The lineage of the name ‘Nadia’ can be traced back to the Slavic languages and beyond to the ancient Middle East. Among its meanings is “Filled with hope”. Nadia Aboud knows that her name describes her inner self perfectly. Originally hailing from a small Free State town where caring for each other is second nature to the members of the community, she has always had a heart to extend hope to those in need of it. When she moved to Durban in 2016, big city life came as something of a culture shock. She was swept up into the pressured demands of corporate life and, in her own words, “I lost track of myself.” In her search for the Nadia of Koffiefontein of her youth, she met Nicky Walton, a fellow La Lucia resident who introduced her to The Domino Foundation. There Nadia has found ample scope for her innate capacity for hope to overflow to beneficiaries on the foundation’s programmes.  Initially, she volunteered during the mammoth relief effort Domino coordinated in the aftermath of the KZN April and May 2022 floods.
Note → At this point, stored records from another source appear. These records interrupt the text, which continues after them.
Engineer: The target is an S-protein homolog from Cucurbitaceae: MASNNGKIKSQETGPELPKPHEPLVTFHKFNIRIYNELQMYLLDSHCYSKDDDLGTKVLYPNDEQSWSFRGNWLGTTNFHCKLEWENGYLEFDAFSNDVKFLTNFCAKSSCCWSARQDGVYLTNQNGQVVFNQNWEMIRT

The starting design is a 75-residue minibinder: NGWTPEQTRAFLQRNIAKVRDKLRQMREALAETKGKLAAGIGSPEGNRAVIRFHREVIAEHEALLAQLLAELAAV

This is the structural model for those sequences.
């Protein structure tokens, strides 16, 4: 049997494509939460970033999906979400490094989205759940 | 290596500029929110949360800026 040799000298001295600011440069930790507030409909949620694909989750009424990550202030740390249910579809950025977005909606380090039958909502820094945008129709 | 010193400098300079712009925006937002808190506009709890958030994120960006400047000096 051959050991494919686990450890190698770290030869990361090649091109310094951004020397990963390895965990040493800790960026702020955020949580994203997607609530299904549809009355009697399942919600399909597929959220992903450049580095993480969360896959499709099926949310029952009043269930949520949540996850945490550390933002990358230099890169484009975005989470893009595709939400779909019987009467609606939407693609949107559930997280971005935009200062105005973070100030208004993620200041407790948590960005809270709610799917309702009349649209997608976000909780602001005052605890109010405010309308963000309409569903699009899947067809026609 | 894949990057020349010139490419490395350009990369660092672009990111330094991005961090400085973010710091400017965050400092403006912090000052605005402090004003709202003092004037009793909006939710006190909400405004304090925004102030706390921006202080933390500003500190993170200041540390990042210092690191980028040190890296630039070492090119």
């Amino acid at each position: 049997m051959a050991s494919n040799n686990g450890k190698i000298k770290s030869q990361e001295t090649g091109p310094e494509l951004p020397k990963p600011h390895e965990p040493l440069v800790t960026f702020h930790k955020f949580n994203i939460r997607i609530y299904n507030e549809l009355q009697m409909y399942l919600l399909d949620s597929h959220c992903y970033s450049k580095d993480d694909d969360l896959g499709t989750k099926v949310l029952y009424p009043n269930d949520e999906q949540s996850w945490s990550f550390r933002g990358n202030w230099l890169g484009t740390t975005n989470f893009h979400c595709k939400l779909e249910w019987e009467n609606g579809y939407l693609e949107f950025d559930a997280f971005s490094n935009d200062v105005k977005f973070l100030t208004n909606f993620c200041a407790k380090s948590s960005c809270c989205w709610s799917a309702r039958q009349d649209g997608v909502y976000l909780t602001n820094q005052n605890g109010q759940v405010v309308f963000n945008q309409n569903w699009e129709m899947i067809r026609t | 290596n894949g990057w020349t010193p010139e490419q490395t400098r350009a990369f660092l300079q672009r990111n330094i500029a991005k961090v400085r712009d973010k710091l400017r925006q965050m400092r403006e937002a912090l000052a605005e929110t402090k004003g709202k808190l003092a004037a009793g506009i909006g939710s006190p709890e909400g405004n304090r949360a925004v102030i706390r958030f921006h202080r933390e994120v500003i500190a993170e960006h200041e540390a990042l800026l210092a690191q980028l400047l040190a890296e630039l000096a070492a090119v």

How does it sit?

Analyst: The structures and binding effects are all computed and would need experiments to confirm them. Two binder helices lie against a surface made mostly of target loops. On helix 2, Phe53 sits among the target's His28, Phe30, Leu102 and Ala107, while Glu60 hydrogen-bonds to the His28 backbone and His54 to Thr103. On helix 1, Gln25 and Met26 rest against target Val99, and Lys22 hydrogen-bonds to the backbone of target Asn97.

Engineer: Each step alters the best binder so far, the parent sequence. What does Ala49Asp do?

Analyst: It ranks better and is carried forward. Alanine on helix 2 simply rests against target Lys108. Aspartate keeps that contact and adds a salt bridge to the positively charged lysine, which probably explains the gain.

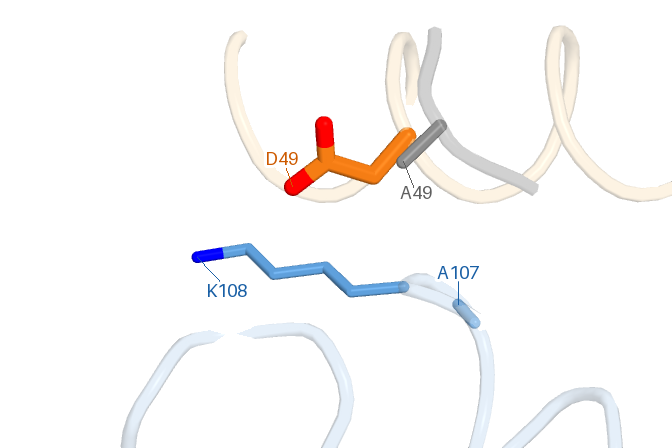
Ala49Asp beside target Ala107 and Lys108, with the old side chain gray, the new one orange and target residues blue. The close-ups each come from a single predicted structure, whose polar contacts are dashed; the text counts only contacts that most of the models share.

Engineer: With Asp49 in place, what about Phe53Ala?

She was stirred by the effort of so many for the good of those in need and knew she had found her space to inspire hope.

Nadia’s creative and artistic skills are finding expression as she works with the survivors of human-trafficking in the Red Light Programme, teaching them jewellery and seamstressing. As one of the finalists in Mrs SA 2022 in November, fashion and beauty are hallmarks of Nadia’s. She has also stepped forward to volunteer at Domino’s Babies Home and is keen to bring her special brand of hope to the little ones there. “I was thrilled to meet the new baby who has just been welcomed into the ‘family’ there and I am appealling to the community for winter tracksuits and leggings and winter tops for 2 to 4 year-olds, flannel cot sheets and receiving blankets.” Precious Thabethe, House Mother at the home, invited any well-wishers to drop their donations off either at the home or at Domino’s offices (37 Mackeurtan Avenue, Durban North).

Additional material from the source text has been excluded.